Now, you might be thinking about the big summer events – the Jubilee and the Olympics. They could certainly give consumer confidence a temporary lift. However, based on past experiences, like the Royal Wedding, and how other Olympic games have played out, we shouldn’t expect a massive surge in retail spending. History shows that while bars and restaurants might see a boost, other areas often see spending dip below seasonal norms. It’s more of a localized effect, really.
Looking further ahead, as summer gives way to autumn, we should see the inflationary impact of fuel prices continue to wane, pushing the headline inflation rate closer to that 2% target. Earnings growth has been pretty steady, hovering around 1.5% to 2% for a couple of years, and it’s unlikely to skyrocket, especially with public sector pay freezes. However, there are signs that private sector wages are beginning a very gentle recovery. This leads us to believe that the sharp decline in real earnings we’ve witnessed might start to reverse by the end of 2012. And as we move into 2013, consumers are likely to feel a bit more cheerful. A budding recovery in house prices, particularly in London and the South East, will add to that positive sentiment. With interest rates expected to remain low and inflation below target, we should see a gentle, but welcome, upturn in both real incomes and household spending next year.
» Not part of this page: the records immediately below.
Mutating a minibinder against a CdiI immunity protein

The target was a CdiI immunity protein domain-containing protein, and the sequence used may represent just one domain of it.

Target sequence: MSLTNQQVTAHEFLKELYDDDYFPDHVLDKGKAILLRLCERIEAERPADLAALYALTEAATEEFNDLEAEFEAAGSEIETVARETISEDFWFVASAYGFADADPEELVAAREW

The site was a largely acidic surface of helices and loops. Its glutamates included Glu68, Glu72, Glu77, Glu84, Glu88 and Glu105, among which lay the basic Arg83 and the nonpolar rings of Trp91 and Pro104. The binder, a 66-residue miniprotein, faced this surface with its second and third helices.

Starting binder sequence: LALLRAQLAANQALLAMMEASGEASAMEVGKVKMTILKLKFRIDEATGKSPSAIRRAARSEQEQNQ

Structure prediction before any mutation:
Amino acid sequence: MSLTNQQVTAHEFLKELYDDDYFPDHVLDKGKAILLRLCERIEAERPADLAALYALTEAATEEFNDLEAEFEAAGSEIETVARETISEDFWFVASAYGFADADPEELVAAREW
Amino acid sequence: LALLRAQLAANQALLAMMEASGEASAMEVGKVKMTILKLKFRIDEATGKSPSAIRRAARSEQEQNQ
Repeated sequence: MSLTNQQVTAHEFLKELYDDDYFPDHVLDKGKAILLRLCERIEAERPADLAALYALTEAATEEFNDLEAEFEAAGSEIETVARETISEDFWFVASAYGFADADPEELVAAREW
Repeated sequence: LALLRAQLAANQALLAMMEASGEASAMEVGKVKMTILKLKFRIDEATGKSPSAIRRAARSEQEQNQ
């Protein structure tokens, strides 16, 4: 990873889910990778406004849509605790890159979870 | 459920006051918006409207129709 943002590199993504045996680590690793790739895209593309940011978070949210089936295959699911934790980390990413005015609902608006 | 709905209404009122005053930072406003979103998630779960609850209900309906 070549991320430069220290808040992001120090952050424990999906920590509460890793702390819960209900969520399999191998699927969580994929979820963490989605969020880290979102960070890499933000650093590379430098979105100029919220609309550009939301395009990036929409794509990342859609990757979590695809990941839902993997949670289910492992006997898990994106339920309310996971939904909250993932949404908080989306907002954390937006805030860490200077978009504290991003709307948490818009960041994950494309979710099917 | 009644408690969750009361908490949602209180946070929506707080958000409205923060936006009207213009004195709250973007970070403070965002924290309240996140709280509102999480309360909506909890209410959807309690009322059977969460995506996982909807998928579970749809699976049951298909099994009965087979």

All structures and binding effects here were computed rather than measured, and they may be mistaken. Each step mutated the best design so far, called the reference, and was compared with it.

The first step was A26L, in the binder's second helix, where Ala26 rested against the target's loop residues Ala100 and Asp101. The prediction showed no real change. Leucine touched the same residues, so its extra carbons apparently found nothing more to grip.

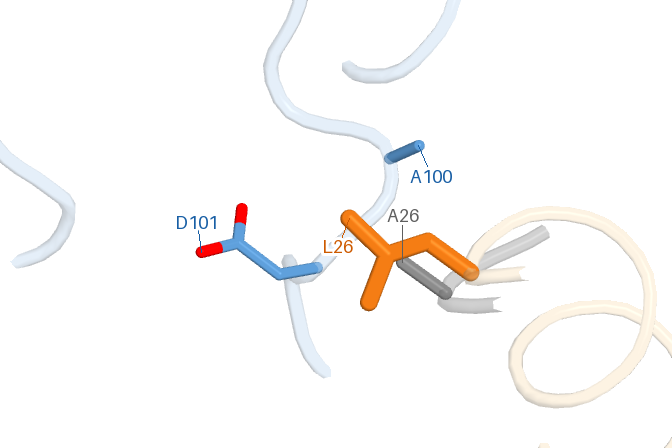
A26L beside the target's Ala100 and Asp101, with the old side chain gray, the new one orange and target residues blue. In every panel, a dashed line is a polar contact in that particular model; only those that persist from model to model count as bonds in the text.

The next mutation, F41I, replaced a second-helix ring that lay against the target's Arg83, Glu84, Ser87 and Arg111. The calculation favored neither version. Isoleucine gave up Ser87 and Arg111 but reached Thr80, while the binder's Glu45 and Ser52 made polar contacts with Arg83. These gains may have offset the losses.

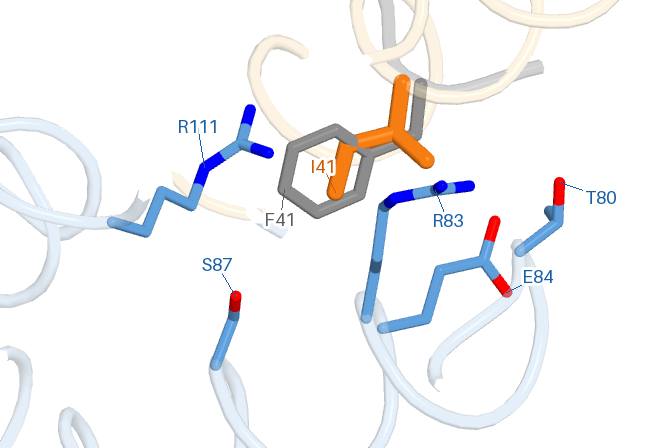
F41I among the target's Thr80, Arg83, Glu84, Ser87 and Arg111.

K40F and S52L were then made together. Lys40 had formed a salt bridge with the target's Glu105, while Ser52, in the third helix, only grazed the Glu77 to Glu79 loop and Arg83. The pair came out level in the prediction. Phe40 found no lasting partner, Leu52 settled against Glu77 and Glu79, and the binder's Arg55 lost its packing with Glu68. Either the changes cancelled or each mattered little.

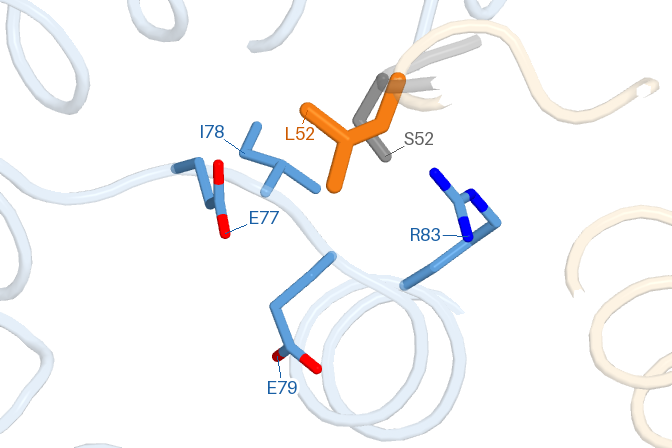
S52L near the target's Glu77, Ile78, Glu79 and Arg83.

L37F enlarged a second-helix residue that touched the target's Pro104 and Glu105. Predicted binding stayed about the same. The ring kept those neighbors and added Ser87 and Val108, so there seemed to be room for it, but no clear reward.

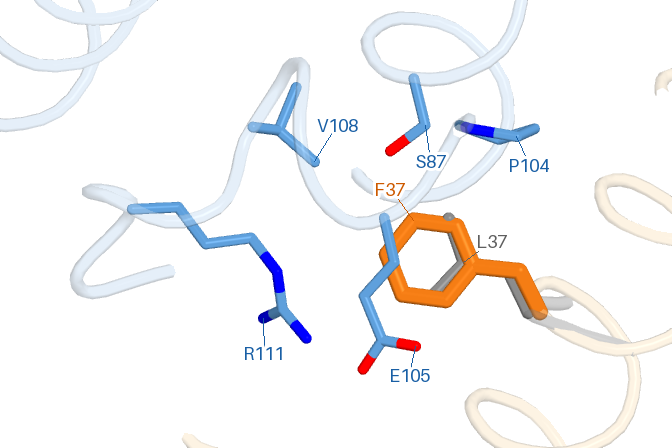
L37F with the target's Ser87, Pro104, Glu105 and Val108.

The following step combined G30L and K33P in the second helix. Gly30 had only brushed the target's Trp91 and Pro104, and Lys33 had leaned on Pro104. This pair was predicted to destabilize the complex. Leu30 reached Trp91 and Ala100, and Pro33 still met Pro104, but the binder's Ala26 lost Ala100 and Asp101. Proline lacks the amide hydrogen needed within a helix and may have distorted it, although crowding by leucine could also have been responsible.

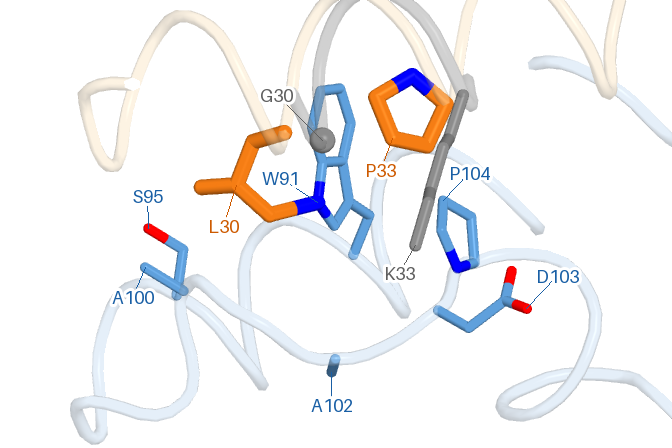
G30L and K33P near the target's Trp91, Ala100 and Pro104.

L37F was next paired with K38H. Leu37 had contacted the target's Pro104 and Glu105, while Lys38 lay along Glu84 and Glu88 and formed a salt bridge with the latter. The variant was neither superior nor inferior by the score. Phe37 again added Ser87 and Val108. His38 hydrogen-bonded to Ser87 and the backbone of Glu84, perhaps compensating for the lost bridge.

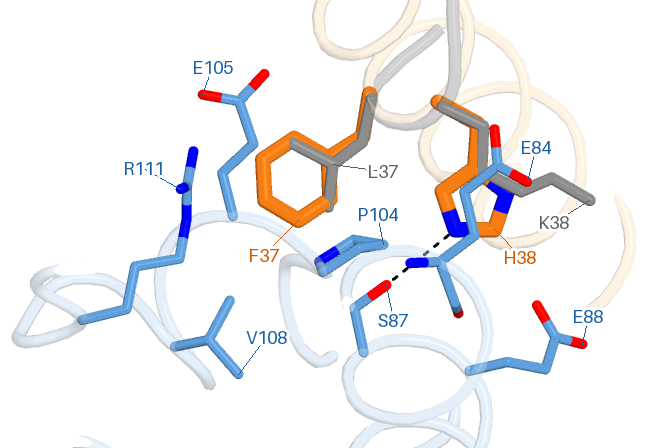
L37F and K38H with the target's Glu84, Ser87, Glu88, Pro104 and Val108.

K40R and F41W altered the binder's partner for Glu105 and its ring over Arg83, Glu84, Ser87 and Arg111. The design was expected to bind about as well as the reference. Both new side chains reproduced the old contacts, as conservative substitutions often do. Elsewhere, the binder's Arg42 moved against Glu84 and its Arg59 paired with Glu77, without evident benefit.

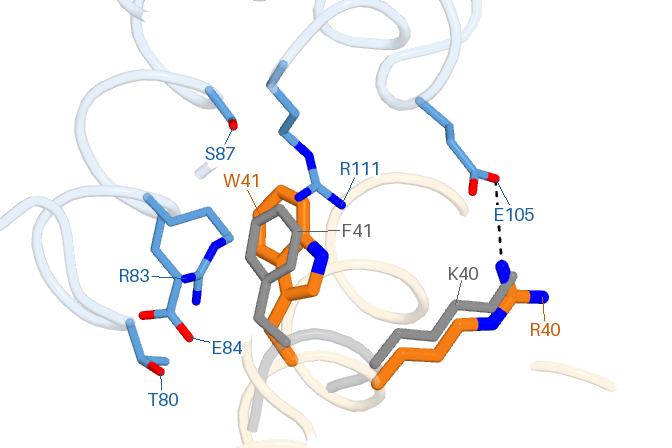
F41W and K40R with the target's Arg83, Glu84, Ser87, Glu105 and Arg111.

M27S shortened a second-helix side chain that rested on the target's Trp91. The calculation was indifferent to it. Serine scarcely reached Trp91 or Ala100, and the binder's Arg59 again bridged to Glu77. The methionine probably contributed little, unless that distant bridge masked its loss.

On the investment side of things, the first quarter of 2012 saw a significant drop in the volume of investment flowing into the retail warehouse sector. However, this doesn't necessarily signal a loss of interest. It’s more likely a reflection of a reluctance to trade, meaning investors are holding onto their assets rather than actively buying or selling. Retailer demand, contrary to some pessimistic forecasts, isn't as weak as you might think. Active management and expansion, especially around the bustling London and South East regions, are actually helping to bring vacancy rates down. It’s a complex picture, certainly, with pressures on valuers to adjust values, particularly for secondary locations. But beneath the surface, there’s a resilience and a quiet optimism building.